Ailenin Özpınar'ı avukat Ünsal Eral'a
yönlendirmesinin ardından F.Y. aleyhine hakaret suçlamasıyla açılan
dava geçen ay sonuçlandı. Mahkeme, F.Y.'nin 2 buçuk ay hapis
yatmasına ve 3 bin TL tazminat ödemesine karar verdi. Avukat Eral,
davayla ilgili şöyle konuşmuştu:
"Özpınar'ın şikayeti üzerine kamu davası açtık. F.Y. 75 gün
hapis cezası aldı ve cezası onandı. Hapis cezası paraya çevrildi.

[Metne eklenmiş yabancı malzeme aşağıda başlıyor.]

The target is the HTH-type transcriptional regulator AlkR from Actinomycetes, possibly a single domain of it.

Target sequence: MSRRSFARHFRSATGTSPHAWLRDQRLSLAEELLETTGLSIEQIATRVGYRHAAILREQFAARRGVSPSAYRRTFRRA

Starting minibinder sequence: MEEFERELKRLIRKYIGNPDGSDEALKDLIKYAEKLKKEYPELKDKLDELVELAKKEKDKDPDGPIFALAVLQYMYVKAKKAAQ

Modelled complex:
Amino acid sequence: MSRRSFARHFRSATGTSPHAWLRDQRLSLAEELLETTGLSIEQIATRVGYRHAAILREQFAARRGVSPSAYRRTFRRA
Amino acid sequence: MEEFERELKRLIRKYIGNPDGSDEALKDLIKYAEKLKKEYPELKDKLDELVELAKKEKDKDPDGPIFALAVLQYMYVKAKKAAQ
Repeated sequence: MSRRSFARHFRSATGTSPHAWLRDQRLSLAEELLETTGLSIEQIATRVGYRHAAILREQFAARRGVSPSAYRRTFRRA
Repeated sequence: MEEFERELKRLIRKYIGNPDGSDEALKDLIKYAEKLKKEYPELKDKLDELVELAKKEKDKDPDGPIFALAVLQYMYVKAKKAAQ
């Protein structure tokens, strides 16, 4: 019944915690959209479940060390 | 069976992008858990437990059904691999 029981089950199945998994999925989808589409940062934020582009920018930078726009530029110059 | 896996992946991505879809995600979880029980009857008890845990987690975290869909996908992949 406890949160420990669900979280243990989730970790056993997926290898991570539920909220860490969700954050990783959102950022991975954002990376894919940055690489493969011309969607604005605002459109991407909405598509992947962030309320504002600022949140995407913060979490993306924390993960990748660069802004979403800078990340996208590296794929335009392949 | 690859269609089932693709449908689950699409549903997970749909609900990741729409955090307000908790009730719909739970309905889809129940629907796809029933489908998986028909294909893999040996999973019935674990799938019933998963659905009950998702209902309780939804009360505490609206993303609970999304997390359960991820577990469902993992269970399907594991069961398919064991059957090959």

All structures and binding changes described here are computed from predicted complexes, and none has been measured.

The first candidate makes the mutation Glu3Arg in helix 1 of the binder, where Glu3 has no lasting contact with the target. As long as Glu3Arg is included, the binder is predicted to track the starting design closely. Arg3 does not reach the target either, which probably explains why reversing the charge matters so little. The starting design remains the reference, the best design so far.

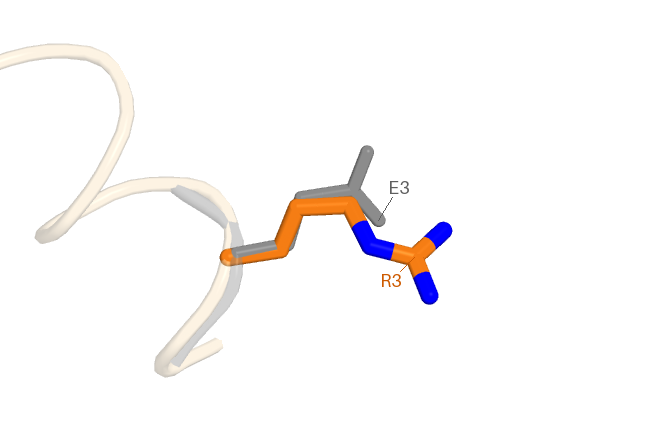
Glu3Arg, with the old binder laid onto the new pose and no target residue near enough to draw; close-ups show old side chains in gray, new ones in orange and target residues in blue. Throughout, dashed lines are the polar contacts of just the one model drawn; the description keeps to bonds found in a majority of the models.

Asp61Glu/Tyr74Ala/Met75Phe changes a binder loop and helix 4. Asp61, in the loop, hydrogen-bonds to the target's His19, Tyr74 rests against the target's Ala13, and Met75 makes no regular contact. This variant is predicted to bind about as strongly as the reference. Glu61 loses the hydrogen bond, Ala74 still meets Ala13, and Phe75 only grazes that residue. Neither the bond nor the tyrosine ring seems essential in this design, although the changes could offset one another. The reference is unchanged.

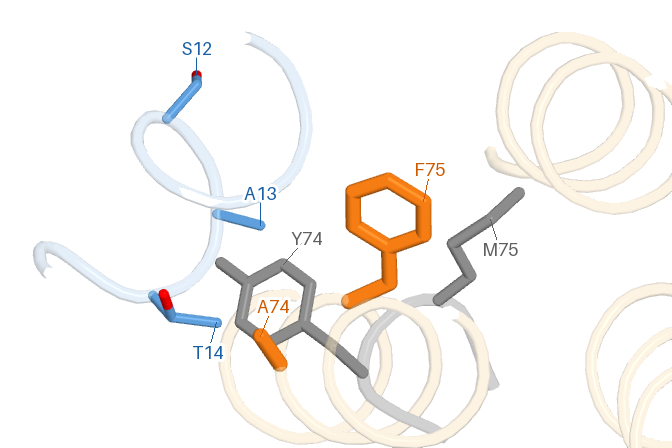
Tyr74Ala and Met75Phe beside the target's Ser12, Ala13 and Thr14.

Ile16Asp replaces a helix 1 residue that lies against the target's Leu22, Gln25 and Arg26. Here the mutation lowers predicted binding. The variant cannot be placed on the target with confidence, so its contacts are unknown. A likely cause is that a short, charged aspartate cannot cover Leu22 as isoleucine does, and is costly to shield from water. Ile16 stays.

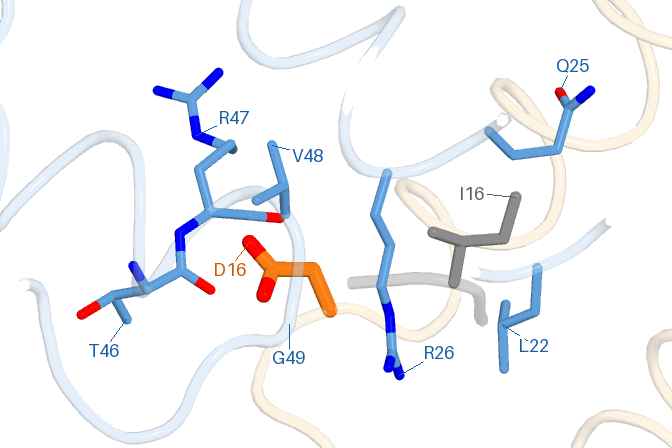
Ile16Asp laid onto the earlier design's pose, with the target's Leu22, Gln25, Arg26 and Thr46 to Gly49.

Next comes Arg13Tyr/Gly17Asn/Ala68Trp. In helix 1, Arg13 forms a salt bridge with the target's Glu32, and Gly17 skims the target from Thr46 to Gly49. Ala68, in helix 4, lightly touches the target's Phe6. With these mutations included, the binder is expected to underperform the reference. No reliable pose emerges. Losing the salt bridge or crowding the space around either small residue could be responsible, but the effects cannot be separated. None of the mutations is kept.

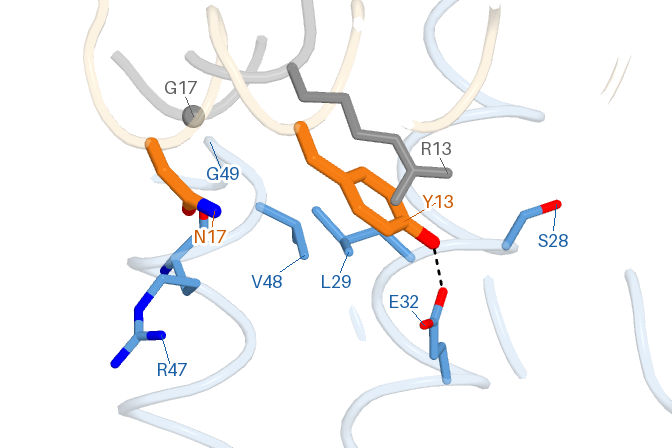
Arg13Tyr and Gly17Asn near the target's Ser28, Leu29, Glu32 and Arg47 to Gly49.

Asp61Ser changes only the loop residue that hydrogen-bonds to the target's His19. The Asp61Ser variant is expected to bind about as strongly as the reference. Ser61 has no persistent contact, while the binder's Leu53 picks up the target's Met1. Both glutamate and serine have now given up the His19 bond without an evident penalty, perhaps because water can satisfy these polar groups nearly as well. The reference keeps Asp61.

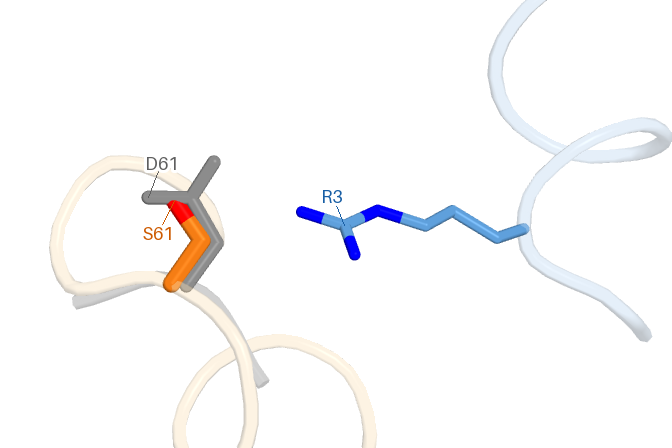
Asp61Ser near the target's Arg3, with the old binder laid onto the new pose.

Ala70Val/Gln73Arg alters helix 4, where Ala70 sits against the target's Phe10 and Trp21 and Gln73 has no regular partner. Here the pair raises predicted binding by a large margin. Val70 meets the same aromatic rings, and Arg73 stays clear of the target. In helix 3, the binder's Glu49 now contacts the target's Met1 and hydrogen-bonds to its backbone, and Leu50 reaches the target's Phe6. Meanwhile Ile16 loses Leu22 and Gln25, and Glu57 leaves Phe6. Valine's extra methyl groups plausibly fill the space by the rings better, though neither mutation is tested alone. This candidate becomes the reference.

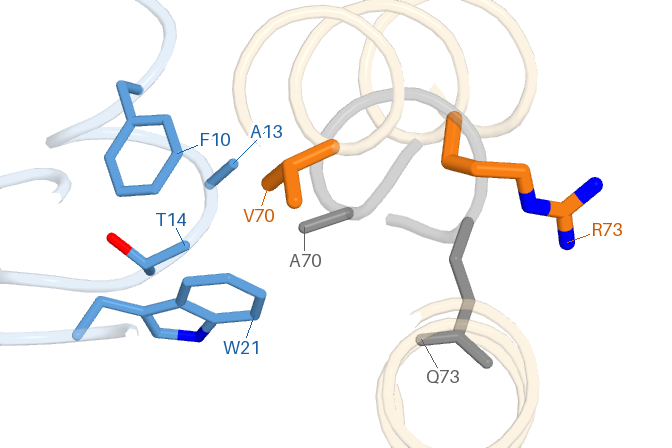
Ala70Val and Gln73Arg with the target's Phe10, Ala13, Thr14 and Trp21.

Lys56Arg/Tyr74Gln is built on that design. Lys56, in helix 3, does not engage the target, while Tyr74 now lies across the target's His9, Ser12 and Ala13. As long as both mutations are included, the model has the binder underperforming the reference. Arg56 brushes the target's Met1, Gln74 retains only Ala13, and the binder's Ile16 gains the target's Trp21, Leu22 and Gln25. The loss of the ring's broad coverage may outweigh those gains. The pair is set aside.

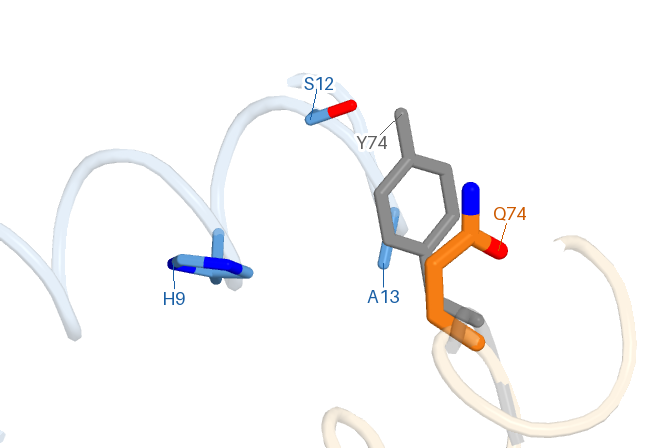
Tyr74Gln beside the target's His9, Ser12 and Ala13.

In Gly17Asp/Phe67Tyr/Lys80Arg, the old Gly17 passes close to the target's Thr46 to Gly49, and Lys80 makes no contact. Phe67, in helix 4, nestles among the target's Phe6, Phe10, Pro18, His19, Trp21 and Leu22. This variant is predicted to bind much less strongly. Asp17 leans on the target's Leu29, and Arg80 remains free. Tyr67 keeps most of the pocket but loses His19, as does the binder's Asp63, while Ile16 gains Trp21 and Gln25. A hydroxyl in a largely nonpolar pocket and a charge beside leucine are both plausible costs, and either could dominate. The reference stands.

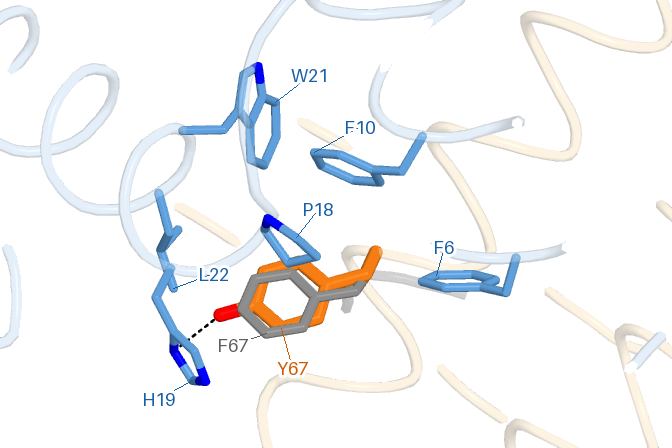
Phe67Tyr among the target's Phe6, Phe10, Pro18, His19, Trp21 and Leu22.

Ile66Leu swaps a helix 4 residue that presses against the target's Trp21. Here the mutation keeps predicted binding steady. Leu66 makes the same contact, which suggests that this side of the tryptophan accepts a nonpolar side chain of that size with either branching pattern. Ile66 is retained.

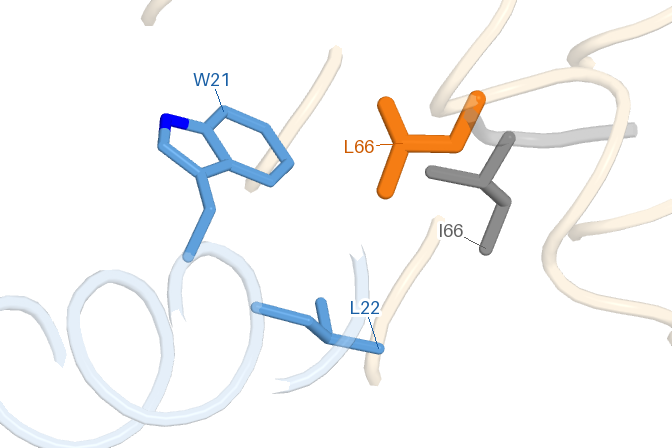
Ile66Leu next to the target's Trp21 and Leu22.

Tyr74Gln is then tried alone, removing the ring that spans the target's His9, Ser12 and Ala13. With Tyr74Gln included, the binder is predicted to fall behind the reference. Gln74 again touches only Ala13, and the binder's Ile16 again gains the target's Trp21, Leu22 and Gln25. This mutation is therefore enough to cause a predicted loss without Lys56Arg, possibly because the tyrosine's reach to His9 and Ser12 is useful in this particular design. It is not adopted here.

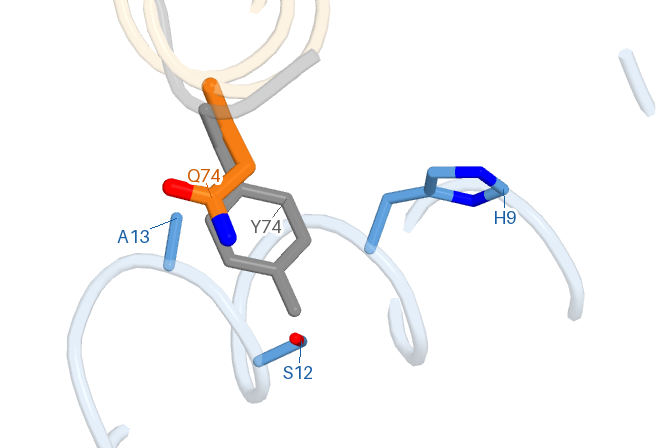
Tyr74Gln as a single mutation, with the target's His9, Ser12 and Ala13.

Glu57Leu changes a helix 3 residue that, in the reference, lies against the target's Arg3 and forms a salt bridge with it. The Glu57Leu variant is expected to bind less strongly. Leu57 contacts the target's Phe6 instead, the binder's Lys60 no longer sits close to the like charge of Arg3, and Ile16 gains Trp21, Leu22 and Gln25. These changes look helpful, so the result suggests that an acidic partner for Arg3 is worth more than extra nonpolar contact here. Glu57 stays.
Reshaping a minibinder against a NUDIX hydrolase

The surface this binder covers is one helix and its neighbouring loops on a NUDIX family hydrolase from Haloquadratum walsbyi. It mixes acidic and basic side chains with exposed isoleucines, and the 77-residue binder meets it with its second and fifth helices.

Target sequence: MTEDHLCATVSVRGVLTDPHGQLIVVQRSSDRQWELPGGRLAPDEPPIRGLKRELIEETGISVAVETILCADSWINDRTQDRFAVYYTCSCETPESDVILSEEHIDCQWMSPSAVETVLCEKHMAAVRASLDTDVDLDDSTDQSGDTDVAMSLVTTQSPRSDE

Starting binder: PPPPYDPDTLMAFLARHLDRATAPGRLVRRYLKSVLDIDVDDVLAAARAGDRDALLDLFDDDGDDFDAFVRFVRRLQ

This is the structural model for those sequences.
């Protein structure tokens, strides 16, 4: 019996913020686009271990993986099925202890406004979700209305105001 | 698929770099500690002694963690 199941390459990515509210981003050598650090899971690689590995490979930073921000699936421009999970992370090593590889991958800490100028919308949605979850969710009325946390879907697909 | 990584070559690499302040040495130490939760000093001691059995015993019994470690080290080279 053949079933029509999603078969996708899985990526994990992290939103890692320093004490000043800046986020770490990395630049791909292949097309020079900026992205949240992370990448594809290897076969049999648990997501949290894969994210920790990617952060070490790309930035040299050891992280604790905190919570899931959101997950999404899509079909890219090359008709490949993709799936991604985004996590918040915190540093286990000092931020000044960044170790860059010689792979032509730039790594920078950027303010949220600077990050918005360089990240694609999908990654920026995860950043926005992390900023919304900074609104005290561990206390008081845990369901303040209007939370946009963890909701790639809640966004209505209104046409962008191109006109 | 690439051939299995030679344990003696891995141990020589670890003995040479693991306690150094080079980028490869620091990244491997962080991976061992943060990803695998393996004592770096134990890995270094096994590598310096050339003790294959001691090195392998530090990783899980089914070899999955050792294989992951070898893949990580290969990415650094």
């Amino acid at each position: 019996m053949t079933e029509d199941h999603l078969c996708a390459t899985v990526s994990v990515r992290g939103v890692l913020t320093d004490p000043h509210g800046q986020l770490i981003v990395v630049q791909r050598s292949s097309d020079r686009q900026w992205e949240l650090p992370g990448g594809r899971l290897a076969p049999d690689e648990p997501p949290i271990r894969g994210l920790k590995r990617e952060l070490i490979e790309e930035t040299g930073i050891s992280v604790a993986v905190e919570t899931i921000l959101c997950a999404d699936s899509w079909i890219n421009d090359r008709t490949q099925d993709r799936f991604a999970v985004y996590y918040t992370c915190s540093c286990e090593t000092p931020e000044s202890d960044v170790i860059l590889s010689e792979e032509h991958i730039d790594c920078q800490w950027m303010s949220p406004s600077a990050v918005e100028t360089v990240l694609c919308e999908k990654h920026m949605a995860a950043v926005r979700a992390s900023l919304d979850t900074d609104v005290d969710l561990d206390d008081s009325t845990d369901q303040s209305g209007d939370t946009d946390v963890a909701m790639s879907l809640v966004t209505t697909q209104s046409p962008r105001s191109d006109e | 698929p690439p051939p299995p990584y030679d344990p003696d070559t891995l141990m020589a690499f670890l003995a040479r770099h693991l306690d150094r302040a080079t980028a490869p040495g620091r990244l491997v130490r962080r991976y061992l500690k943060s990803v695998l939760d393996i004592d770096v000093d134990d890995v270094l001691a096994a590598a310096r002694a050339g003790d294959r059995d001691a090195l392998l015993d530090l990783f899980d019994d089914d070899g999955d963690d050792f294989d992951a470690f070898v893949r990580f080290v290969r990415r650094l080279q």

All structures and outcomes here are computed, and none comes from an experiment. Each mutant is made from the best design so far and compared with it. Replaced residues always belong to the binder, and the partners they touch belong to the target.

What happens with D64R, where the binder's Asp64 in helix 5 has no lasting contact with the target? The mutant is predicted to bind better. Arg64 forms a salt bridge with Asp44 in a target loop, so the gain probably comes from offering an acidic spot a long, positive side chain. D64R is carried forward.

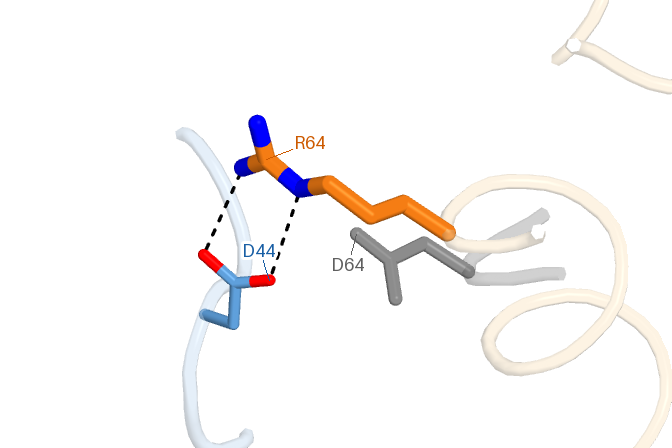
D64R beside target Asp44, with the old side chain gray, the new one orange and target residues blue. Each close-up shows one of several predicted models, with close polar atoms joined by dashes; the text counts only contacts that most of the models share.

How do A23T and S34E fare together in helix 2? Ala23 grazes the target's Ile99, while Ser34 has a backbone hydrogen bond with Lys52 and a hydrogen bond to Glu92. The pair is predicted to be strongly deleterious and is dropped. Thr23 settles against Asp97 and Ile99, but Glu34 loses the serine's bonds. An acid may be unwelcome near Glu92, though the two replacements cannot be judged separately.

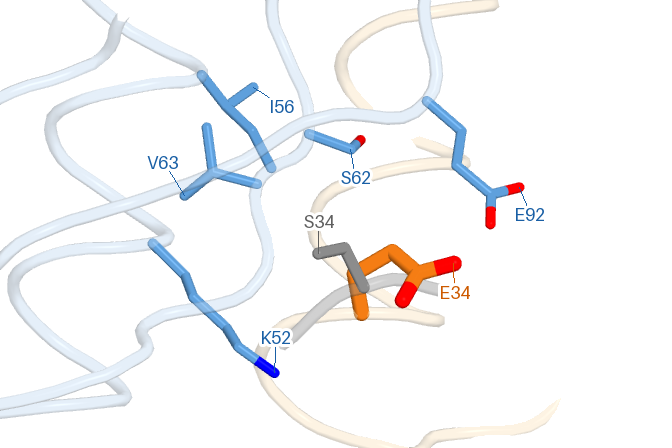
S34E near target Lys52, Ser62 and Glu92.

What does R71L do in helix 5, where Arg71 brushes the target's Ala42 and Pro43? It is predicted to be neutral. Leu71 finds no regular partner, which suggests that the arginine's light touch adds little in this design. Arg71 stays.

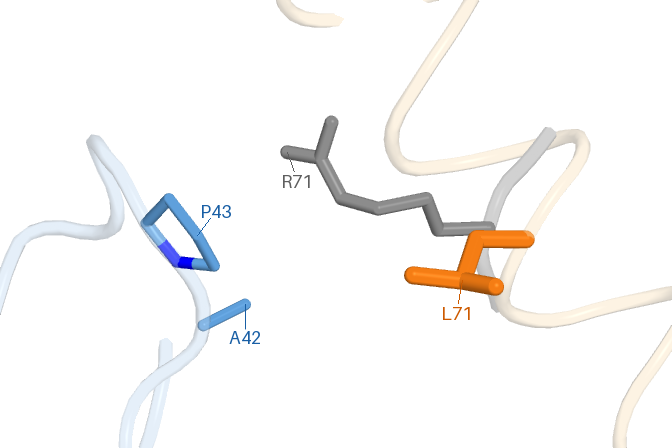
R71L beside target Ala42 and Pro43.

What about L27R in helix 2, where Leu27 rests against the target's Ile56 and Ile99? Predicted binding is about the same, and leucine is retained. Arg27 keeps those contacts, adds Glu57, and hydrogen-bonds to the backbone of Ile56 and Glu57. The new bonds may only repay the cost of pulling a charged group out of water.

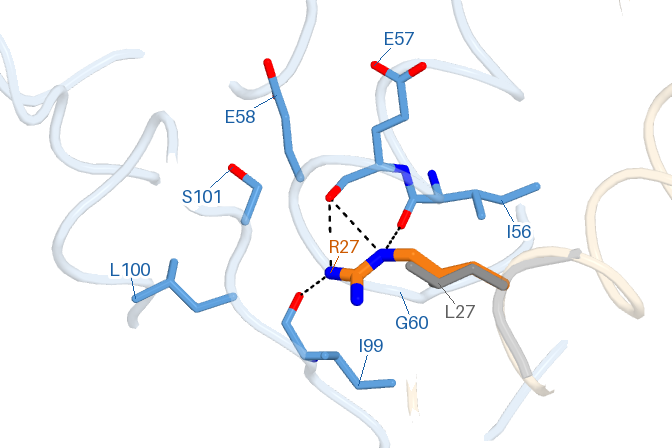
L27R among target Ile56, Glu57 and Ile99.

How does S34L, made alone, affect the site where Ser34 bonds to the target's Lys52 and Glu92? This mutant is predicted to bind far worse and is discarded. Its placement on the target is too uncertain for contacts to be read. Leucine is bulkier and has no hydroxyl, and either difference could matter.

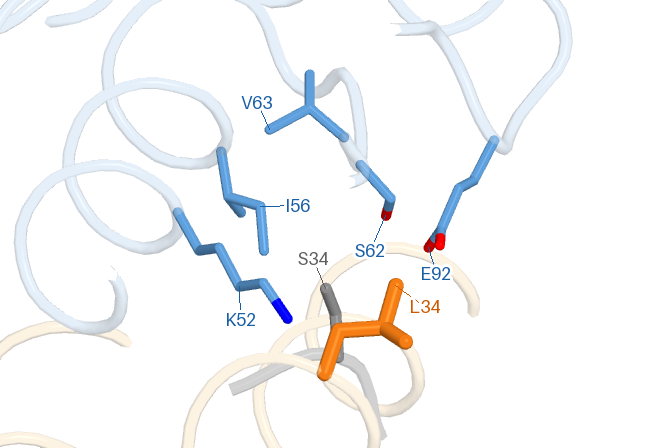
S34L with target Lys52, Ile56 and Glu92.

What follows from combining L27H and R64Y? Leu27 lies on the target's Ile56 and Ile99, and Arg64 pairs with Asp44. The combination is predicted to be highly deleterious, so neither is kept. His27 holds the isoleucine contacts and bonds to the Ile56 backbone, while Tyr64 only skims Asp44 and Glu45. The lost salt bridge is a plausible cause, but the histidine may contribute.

Manevi tazminat davasını da kazandık. Bu dava gelecekte yaşanacak
benzer olaylarda emsal olacaktır. İnsanı din, dil, ırk farklılığını
dile getirerek aşağılamanın bir hakaret olduğu ve bu açıdan verilen
kararın örnek olması gerektiği artık kayıtlara geçti."
TEHDİT ETTİ
Özpınar ise yaşadıklarını şöyle anlattı:
"Çiçekleri sularken alt komşunun çamaşırlarına su
damlatmışım. F.Y. alt kattan bana, 'Bakar mısın'
diye seslendi. Kendisine baktığımda, 'Görmüyor
musun yaptığını' dedi. Özür diledim. Sonra,
'Çamaşırlarınızı yıkarım' diyerek durumu düzelteceğimi
söyledim. Bana, 'Kimsin sen? Ayağını keserim senin'
diye bağırmaya başladı. Çok korktum. Bana,
'Görgüsüzsün, senin böyle bir evin var mı' diyerek
hakaretlerine devam etti. Akşam karanlığında evden kaçarcasına
çıkarak gittim. Daha sonra aynı eve temizliğe yine gittiğimde F.Y.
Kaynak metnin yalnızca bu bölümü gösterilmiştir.